Problem to work on — The lines below, from the one holding "Heavy D102->E is" through the one holding "## 3. Light I91->M", are to be restated word for word, with all images left out.

Exercise data —
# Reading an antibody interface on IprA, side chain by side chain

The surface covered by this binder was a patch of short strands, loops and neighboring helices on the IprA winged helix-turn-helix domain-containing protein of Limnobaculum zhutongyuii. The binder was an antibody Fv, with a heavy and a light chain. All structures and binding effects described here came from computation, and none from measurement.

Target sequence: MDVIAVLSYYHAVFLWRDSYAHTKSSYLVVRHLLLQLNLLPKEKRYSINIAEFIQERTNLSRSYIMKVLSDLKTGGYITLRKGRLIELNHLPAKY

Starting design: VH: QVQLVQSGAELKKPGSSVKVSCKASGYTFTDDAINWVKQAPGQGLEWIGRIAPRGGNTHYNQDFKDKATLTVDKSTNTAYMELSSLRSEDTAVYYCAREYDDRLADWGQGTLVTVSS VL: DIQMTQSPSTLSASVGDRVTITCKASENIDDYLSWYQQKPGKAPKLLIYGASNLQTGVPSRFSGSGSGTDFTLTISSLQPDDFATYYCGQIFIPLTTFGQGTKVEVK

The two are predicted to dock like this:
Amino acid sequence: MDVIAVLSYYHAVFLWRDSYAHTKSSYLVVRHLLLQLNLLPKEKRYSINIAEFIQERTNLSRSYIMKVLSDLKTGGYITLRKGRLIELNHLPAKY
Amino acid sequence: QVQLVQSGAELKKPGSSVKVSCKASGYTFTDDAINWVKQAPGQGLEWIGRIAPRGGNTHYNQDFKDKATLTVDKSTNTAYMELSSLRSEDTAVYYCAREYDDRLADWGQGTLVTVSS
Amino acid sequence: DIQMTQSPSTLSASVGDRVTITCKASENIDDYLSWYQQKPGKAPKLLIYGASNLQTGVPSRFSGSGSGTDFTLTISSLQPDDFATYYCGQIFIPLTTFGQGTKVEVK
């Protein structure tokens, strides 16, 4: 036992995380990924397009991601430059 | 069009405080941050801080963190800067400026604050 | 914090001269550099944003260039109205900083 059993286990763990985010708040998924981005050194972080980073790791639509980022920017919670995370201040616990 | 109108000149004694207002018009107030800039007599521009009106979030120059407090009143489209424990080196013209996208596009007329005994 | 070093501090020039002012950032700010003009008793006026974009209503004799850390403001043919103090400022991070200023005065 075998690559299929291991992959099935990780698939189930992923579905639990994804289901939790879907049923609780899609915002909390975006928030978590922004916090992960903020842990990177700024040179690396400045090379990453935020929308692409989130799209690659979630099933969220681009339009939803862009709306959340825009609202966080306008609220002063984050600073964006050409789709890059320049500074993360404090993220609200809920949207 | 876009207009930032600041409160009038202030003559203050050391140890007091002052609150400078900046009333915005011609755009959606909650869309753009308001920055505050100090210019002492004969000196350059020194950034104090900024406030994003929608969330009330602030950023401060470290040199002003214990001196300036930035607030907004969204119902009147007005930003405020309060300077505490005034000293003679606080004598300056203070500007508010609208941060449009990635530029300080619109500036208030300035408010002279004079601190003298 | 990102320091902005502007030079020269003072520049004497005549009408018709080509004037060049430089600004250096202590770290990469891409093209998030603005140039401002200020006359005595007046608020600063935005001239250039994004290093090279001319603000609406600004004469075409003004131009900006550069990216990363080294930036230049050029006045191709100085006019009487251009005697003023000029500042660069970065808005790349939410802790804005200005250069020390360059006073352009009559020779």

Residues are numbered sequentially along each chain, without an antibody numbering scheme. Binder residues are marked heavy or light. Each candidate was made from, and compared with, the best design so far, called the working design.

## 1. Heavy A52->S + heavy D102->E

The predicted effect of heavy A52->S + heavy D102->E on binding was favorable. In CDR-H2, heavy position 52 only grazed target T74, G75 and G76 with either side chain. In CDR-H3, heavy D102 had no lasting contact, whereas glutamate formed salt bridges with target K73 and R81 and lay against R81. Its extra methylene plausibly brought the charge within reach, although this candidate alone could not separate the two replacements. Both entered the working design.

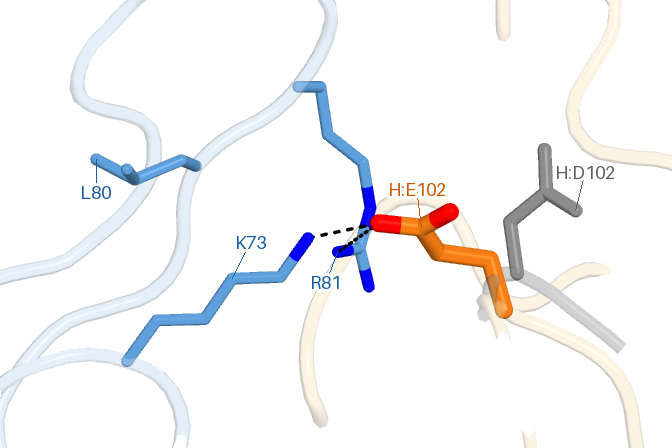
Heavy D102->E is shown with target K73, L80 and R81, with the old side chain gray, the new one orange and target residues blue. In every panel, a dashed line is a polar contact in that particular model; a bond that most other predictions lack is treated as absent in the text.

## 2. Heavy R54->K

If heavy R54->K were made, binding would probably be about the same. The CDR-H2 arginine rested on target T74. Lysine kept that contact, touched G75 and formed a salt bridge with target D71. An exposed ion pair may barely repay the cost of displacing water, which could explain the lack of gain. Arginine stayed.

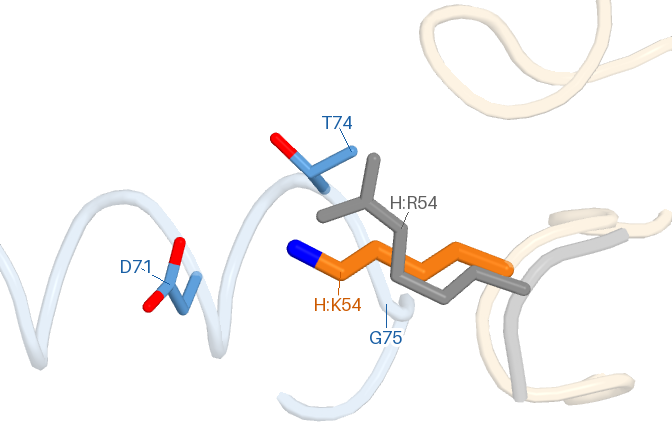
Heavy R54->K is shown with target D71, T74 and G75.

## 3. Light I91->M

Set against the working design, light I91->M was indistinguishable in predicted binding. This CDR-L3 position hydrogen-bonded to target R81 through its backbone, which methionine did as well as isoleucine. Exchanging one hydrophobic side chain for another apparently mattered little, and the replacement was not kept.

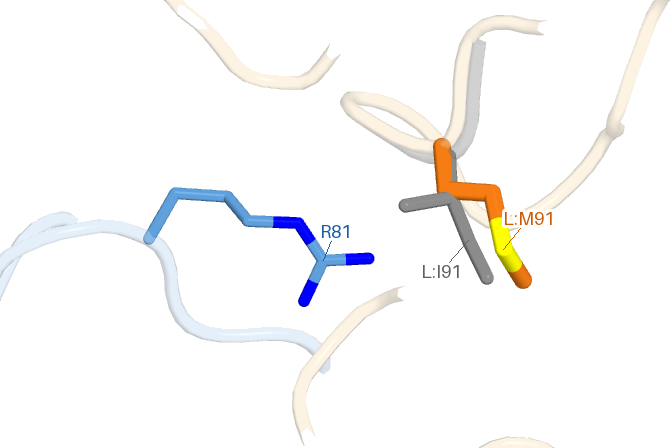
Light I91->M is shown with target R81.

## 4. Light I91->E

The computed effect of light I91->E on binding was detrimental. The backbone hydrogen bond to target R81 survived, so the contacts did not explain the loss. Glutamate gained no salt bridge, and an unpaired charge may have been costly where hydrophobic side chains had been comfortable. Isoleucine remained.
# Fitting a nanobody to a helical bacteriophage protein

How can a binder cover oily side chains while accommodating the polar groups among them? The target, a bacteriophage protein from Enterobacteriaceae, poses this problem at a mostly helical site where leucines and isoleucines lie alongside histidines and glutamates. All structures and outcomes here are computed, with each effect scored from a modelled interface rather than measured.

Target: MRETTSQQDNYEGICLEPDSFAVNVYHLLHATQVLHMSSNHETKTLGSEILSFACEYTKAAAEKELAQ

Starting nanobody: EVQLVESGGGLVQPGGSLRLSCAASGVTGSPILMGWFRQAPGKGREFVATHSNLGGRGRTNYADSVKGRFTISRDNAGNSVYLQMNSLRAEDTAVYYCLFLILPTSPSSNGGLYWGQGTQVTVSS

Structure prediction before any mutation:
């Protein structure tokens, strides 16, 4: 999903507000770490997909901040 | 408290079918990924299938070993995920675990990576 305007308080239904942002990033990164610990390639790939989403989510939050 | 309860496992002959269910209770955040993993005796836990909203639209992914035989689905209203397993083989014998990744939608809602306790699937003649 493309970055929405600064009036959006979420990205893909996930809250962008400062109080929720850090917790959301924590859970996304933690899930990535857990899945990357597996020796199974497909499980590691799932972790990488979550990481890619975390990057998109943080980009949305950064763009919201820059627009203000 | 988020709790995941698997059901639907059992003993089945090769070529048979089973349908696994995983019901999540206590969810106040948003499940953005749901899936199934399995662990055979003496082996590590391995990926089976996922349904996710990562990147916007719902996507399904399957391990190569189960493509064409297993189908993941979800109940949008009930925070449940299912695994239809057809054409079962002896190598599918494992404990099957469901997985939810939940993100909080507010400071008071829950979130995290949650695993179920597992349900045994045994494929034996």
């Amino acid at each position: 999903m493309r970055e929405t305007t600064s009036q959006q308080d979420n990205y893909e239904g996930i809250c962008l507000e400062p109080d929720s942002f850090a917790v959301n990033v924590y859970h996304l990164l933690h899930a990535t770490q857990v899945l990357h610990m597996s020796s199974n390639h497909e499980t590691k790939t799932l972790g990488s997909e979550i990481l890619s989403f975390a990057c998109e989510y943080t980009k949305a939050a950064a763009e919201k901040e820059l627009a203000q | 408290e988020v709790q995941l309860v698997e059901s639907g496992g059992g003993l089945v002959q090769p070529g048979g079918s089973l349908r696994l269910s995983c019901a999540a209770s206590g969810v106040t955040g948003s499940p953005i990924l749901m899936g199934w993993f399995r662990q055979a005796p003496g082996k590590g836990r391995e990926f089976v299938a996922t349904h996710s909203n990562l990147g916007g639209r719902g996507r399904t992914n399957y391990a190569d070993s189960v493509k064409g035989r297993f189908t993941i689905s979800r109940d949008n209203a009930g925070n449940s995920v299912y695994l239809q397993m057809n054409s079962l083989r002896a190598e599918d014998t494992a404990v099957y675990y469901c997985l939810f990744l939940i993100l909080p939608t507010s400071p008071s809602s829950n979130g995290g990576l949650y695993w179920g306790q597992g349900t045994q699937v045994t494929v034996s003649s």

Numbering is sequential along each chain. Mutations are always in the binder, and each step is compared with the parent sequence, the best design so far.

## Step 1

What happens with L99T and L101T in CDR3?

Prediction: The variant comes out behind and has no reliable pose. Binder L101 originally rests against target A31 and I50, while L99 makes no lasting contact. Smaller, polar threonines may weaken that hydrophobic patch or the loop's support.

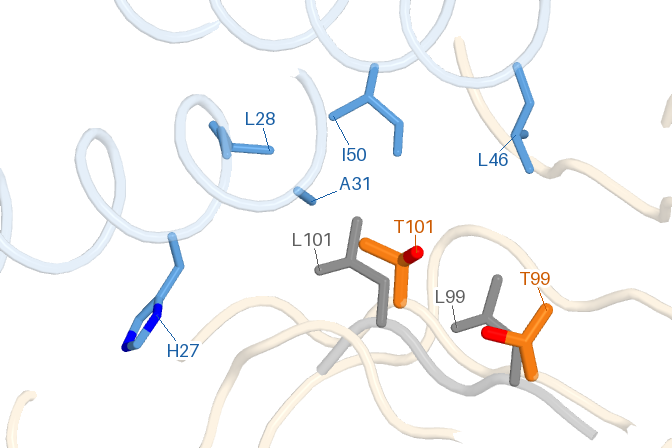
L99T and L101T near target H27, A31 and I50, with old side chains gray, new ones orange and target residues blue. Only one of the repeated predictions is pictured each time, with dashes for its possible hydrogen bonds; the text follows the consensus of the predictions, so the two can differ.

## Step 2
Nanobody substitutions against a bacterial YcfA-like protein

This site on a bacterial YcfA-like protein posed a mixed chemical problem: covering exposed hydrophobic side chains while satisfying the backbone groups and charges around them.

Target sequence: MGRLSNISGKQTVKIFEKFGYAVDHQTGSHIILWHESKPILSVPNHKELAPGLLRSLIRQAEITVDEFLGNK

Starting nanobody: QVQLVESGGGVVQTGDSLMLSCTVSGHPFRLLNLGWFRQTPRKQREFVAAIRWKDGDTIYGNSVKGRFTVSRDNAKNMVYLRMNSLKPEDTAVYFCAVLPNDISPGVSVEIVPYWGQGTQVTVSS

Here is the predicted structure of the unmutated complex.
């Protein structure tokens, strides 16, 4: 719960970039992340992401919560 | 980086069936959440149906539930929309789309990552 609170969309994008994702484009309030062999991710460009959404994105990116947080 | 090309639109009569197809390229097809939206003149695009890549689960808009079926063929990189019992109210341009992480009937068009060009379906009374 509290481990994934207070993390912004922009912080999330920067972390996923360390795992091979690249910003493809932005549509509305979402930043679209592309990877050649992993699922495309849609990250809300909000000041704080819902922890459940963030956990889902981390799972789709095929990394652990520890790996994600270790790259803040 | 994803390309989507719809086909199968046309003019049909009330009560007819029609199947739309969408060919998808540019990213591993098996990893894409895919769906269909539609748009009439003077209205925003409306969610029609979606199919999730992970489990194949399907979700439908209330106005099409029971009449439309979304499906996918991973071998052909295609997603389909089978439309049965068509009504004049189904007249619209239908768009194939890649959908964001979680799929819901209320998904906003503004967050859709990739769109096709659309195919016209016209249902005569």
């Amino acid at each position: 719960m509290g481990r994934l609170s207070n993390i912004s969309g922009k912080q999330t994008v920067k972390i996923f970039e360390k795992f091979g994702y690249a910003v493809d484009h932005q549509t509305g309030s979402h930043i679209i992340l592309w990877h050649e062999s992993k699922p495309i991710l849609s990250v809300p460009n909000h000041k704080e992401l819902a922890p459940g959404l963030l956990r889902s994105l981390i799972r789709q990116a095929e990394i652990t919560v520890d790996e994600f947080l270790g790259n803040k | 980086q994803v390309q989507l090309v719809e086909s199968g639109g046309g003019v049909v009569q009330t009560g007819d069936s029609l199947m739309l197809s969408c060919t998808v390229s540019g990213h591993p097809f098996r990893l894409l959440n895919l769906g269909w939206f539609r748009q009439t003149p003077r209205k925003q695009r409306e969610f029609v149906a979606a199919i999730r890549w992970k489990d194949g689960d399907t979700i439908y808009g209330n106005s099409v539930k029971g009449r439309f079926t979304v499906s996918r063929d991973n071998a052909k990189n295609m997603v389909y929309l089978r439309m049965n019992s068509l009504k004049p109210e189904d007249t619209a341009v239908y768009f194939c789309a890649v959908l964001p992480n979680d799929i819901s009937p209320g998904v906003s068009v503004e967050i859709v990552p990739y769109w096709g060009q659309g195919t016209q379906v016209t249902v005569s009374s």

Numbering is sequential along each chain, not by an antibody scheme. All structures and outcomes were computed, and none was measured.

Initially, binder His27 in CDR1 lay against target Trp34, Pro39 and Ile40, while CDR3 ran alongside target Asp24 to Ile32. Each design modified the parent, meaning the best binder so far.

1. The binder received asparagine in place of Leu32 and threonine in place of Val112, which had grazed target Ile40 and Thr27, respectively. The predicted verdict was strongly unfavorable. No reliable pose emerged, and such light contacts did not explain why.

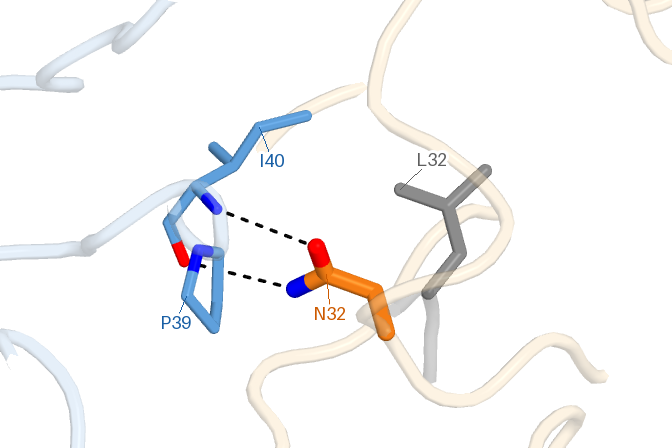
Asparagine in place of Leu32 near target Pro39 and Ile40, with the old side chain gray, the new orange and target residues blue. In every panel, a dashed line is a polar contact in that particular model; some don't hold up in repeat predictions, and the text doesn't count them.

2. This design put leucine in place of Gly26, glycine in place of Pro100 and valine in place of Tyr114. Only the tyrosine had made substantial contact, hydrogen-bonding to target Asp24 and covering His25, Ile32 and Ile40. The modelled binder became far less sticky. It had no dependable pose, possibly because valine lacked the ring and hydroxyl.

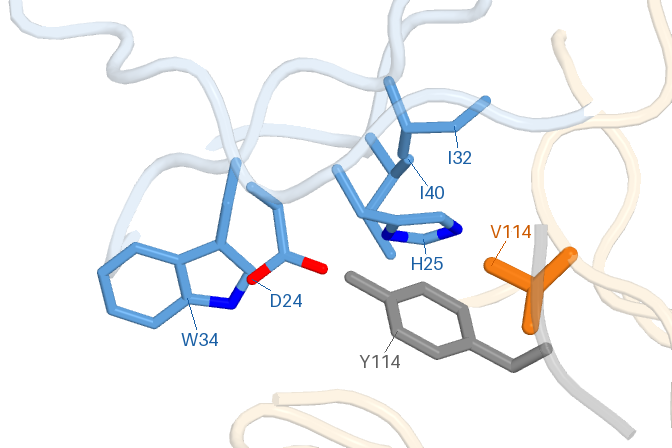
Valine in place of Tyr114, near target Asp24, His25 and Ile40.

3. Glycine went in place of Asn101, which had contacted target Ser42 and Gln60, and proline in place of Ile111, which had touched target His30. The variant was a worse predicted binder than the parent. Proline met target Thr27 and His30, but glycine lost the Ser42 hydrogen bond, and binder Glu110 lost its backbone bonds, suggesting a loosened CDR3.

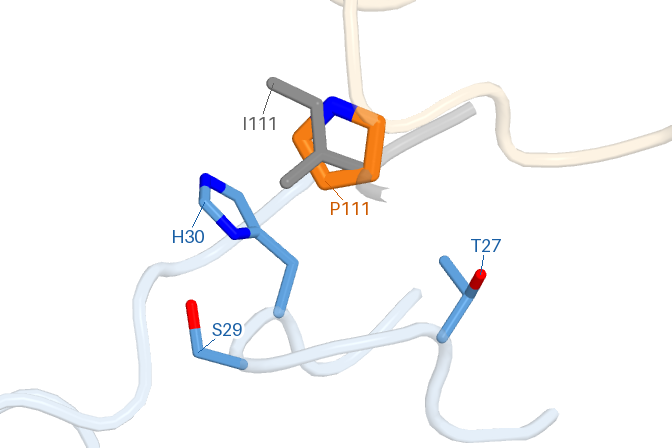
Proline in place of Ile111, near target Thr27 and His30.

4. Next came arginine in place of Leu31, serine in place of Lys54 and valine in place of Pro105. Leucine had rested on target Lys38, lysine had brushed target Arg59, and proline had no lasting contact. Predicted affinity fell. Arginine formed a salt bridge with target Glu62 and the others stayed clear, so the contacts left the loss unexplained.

Result —
Heavy D102->E is shown with target K73, L80 and R81, with the old side chain gray, the new one orange and target residues blue. In every panel, a dashed line is a polar contact in that particular model; a bond that most other predictions lack is treated as absent in the text.

## 2. Heavy R54->K

If heavy R54->K were made, binding would probably be about the same. The CDR-H2 arginine rested on target T74. Lysine kept that contact, touched G75 and formed a salt bridge with target D71. An exposed ion pair may barely repay the cost of displacing water, which could explain the lack of gain. Arginine stayed.

Heavy R54->K is shown with target D71, T74 and G75.

## 3. Light I91->M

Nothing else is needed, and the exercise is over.